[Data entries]
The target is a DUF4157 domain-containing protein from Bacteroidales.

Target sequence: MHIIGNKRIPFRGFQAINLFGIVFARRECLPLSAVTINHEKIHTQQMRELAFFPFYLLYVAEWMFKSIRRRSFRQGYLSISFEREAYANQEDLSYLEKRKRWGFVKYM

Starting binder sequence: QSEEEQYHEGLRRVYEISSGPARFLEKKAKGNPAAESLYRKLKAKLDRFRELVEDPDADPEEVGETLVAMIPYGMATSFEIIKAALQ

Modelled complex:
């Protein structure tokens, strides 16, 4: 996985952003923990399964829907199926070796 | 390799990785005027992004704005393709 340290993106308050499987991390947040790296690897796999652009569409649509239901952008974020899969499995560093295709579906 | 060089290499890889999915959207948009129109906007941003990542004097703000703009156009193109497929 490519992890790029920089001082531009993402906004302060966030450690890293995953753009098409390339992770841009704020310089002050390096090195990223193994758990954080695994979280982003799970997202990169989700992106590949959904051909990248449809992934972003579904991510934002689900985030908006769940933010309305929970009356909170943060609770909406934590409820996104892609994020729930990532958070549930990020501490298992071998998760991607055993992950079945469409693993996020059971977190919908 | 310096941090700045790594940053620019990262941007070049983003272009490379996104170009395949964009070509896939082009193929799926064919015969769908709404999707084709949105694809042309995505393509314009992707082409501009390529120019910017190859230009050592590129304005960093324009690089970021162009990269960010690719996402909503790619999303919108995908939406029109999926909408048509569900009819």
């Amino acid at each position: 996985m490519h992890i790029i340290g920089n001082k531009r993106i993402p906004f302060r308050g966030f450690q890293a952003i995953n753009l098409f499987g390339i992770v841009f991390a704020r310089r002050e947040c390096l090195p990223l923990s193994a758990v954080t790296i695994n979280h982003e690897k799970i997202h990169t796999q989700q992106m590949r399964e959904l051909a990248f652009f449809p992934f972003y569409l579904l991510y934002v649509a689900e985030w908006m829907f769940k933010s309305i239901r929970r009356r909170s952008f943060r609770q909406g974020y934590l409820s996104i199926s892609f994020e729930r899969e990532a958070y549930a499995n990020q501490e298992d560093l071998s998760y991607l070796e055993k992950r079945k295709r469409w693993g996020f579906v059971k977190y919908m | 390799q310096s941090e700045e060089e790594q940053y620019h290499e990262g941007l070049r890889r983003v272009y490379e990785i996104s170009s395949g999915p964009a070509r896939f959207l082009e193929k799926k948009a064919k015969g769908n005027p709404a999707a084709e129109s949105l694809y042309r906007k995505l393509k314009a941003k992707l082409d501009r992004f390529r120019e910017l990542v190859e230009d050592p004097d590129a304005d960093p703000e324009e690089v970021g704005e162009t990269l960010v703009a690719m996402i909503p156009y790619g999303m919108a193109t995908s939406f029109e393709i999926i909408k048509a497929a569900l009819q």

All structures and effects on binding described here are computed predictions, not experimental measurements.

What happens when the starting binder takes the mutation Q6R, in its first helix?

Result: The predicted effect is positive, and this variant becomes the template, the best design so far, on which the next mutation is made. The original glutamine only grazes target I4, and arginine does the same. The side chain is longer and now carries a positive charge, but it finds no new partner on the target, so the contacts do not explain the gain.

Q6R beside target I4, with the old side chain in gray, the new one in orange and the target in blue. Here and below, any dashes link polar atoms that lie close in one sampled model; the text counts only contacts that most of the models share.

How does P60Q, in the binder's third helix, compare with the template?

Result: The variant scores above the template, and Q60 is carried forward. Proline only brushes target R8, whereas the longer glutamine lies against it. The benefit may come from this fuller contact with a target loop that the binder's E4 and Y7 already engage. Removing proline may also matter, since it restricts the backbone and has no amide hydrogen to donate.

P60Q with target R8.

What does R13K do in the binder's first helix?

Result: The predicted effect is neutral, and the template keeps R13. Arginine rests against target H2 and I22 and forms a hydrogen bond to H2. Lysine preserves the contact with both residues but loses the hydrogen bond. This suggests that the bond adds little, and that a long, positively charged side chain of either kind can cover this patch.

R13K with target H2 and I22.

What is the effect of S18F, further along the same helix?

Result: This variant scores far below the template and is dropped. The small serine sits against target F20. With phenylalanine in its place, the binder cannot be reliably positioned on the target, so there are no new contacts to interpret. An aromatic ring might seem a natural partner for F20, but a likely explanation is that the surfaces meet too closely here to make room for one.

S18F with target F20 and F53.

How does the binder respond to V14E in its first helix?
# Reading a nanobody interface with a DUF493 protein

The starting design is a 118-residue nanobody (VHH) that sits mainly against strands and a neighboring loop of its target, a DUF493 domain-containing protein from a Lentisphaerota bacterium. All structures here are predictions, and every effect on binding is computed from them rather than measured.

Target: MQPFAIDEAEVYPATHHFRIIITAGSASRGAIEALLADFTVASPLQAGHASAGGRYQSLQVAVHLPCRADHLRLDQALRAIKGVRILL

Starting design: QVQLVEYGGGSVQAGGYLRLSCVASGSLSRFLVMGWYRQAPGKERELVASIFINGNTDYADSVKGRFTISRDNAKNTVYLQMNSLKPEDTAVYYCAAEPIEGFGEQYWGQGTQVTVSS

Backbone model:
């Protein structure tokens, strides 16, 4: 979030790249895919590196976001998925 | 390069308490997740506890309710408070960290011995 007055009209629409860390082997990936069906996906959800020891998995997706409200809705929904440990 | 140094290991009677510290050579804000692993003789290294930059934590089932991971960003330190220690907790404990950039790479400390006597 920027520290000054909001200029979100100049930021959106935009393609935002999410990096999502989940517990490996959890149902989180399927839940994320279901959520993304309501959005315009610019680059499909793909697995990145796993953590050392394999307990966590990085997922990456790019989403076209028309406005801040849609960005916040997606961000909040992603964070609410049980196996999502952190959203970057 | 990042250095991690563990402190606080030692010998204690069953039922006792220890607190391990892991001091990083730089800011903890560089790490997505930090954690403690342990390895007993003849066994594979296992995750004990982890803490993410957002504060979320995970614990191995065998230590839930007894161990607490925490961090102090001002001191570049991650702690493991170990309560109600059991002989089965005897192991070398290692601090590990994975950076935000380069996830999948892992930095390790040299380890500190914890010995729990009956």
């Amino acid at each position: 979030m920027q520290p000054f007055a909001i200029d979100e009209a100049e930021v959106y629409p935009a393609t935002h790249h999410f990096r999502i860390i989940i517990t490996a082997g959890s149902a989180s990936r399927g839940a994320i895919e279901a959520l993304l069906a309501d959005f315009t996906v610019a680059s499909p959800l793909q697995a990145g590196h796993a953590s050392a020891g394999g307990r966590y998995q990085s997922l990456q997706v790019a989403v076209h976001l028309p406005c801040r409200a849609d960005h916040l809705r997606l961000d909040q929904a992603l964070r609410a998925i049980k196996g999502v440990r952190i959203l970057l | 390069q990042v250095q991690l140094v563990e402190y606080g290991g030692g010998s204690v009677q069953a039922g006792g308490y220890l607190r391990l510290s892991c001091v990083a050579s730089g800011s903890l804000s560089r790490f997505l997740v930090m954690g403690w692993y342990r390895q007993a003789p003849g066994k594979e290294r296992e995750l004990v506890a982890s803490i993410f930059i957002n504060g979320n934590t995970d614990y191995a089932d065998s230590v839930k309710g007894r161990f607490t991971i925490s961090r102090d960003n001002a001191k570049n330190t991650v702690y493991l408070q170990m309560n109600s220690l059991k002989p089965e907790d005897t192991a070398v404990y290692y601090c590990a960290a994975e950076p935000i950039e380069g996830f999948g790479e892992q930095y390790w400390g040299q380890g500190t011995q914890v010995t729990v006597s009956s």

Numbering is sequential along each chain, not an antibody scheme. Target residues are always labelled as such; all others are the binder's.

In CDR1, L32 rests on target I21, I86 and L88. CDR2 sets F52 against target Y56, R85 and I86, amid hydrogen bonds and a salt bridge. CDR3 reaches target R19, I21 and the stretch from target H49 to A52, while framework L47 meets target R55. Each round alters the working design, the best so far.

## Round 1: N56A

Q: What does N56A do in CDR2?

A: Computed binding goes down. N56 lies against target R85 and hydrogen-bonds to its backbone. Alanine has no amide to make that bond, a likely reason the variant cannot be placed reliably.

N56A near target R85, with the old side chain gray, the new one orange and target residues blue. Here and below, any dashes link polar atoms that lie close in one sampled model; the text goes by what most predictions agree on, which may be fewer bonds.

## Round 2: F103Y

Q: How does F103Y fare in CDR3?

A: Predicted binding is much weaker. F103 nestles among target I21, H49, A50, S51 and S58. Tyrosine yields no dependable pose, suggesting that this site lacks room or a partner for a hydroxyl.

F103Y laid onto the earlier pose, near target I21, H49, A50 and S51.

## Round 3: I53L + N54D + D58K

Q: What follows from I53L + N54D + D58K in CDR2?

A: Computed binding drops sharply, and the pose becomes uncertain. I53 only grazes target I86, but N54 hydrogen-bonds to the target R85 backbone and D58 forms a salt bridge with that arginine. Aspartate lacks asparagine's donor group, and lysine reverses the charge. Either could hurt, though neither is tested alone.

What the task requires -> All that is wanted is the stretch of lines above from the one containing "## Round 3: I53L + N54D + D58K" through the one containing "Q: What follows", duplicated exactly.

Result of this exercise ->
## Round 3: I53L + N54D + D58K

Q: What follows from I53L + N54D + D58K in CDR2?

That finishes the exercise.